Another approach they use at Wellspring is called Eye Movement Desensitization and Reprocessing (EMDR). Discovered by psychologist Francine Shapiro in 1987, EMDR suggests that eye movements can reduce the intensity of disturbing thoughts under certain conditions.


“It’s a secular approach to treating trauma, but it has a lot of parallels with Theophostic,” Lehman said.


“The basic theory is that we store trauma in a different place in our brain than the general library file,” he said. “This eye movement will reactivate that part of the brain where the trauma is, get to it quickly, and then you can reprocess it. It’s not super-sophisticated.”


With these two tools at their disposal, Lehman and Wiebe said they they can meet the needs of a variety of people. Theophostic works well with people sympathetic to spirituality, while EMDR can also include those who aren’t.


Currently, Lehman works primarily with adults, while Wiebe focuses on children and families.


To this point, clients have come to them primarily from Marion County and surrounding counties. Many come from referrals from professionals who have participated in the Theophostic seminars they have conducted in the area.


Wiebe said she understands how rural folks sometimes look at going for counseling as an admission of weakness. She and Lehman want it to be nonthreatening for people to become acquainted with them and the services they offer.

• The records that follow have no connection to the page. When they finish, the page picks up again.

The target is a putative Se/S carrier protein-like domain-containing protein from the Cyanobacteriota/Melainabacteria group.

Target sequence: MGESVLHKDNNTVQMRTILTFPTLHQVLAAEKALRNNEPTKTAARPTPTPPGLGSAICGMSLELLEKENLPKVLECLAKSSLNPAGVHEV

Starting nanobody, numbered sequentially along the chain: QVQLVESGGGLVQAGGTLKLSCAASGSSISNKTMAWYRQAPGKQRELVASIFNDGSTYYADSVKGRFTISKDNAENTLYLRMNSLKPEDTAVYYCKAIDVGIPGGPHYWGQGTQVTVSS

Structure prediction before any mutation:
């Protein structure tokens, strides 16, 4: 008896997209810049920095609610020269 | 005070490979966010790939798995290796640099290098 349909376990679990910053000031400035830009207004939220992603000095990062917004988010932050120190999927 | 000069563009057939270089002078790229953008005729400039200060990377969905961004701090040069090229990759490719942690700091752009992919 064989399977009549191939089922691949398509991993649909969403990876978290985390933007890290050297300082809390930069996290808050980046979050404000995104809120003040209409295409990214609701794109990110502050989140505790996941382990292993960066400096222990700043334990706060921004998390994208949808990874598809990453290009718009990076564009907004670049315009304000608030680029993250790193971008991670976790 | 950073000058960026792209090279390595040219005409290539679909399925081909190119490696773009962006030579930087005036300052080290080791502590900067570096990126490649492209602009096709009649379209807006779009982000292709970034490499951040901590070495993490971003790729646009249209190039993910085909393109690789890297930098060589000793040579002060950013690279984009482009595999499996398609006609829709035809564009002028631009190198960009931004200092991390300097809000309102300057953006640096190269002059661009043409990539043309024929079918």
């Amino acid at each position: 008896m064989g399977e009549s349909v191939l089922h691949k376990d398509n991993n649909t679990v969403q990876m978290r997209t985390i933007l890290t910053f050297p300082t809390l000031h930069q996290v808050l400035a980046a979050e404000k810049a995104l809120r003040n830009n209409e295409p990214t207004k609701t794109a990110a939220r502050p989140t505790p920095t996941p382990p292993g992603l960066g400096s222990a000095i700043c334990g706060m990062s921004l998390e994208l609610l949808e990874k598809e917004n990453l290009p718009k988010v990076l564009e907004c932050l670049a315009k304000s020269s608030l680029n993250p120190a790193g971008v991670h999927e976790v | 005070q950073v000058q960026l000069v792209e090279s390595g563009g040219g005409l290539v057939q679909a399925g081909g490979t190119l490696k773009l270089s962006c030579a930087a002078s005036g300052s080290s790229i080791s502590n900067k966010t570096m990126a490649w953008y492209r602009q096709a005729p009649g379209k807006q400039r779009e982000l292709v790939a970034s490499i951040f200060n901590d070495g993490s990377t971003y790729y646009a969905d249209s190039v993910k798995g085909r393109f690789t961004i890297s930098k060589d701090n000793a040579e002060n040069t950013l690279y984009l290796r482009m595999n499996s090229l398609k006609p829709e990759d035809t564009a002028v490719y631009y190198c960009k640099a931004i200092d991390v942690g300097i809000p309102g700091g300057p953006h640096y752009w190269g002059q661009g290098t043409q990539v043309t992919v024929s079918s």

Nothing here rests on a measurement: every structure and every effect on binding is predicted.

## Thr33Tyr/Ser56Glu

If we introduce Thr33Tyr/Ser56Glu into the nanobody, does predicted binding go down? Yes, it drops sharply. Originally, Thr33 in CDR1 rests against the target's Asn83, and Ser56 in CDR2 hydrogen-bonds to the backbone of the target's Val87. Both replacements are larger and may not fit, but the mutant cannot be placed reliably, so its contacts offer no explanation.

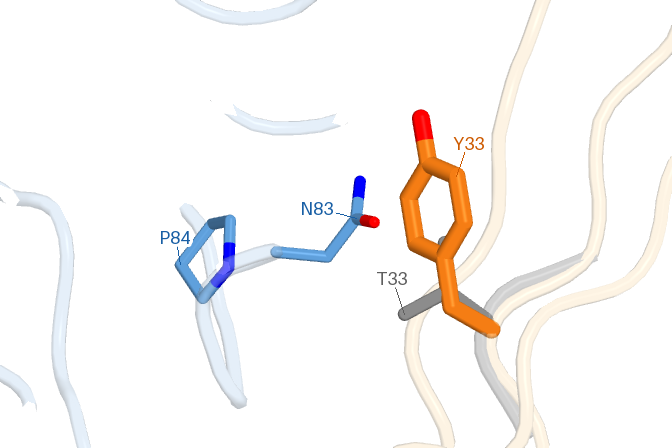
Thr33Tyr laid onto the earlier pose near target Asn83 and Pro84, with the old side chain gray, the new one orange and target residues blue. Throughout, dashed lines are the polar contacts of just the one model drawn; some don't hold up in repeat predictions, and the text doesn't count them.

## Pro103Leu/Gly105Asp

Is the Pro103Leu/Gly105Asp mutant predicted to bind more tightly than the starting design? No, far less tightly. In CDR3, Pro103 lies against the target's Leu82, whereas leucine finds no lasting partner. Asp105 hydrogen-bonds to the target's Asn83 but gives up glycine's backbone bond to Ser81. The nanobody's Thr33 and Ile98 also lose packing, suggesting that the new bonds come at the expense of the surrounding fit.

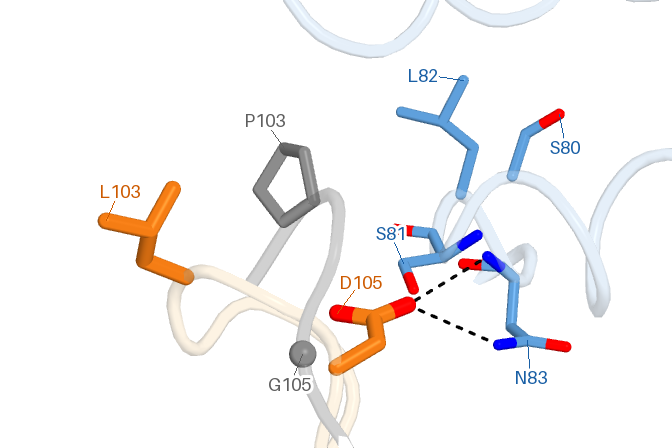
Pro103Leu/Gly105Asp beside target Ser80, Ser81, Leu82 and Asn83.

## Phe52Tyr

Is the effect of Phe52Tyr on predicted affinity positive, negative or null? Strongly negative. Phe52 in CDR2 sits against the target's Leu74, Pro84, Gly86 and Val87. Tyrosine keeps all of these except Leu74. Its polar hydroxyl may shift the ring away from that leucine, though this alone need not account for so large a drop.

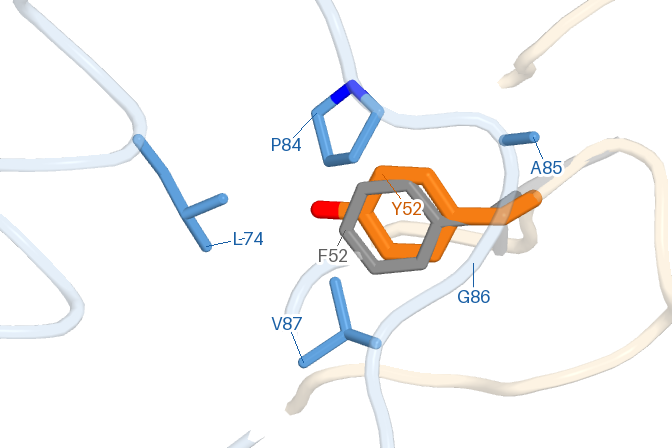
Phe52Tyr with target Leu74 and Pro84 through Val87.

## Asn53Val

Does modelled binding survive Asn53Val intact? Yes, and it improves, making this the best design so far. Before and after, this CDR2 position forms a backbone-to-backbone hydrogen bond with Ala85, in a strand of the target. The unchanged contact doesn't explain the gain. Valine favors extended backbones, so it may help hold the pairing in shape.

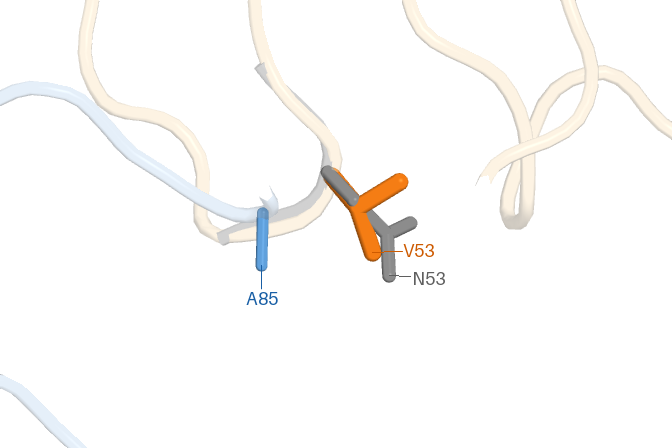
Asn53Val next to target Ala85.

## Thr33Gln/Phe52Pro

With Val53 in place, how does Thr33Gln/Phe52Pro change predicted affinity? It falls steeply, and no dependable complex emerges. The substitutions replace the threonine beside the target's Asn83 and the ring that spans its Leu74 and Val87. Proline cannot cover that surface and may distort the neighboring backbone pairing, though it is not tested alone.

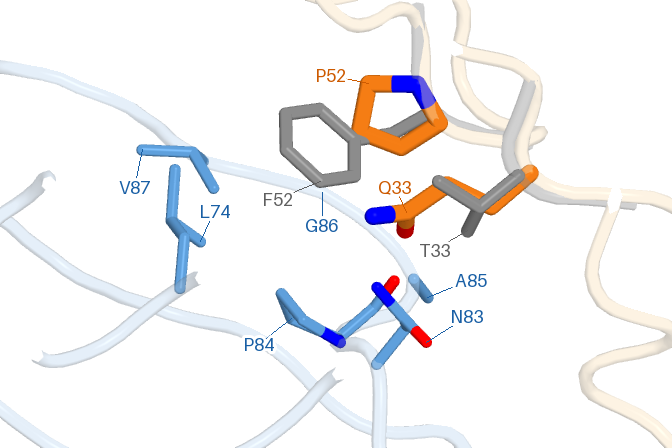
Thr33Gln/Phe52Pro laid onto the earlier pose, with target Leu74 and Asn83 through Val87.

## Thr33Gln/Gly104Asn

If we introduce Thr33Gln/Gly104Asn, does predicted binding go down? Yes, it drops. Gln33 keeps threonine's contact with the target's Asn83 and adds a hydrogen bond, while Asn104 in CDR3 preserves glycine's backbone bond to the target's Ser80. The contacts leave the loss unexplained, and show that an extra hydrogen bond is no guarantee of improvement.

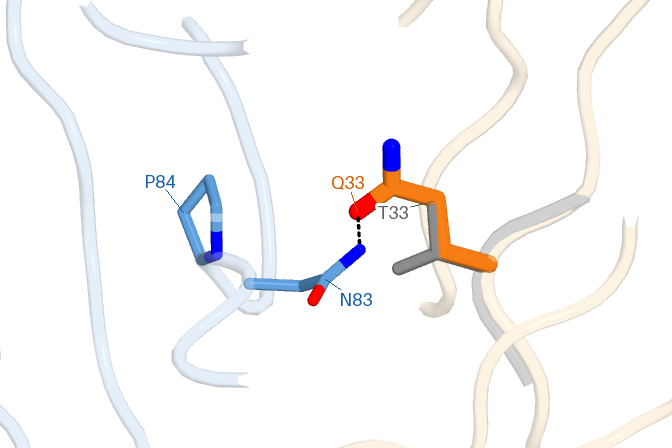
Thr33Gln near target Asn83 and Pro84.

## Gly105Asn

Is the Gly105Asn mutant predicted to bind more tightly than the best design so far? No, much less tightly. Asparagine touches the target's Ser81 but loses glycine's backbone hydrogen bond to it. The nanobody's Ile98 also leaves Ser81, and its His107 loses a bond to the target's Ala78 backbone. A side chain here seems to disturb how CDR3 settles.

“One of the things we recommend to new clients is that they just come for one session to meet us and to get a sense of whether we’re the right people to help them,” she said. “And we can get a sense of whether we can help them, too. We don’t charge for that first session.”


Ideally, they would like to locate their practice in the country, where clients could stay for longer periods if necessary and where they can feel protected from the eyes of curious neighbors.


Until such a day, Lehman and Wiebe say they want to do whatever they can to make it easier for people with emotional hurts to find help and healing.


“I don’t know if we’ve lived in the area long enough yet to say that we provide something that other (counseling resources) don’t,” Wiebe said. “We just want to be another resource in a rural area.”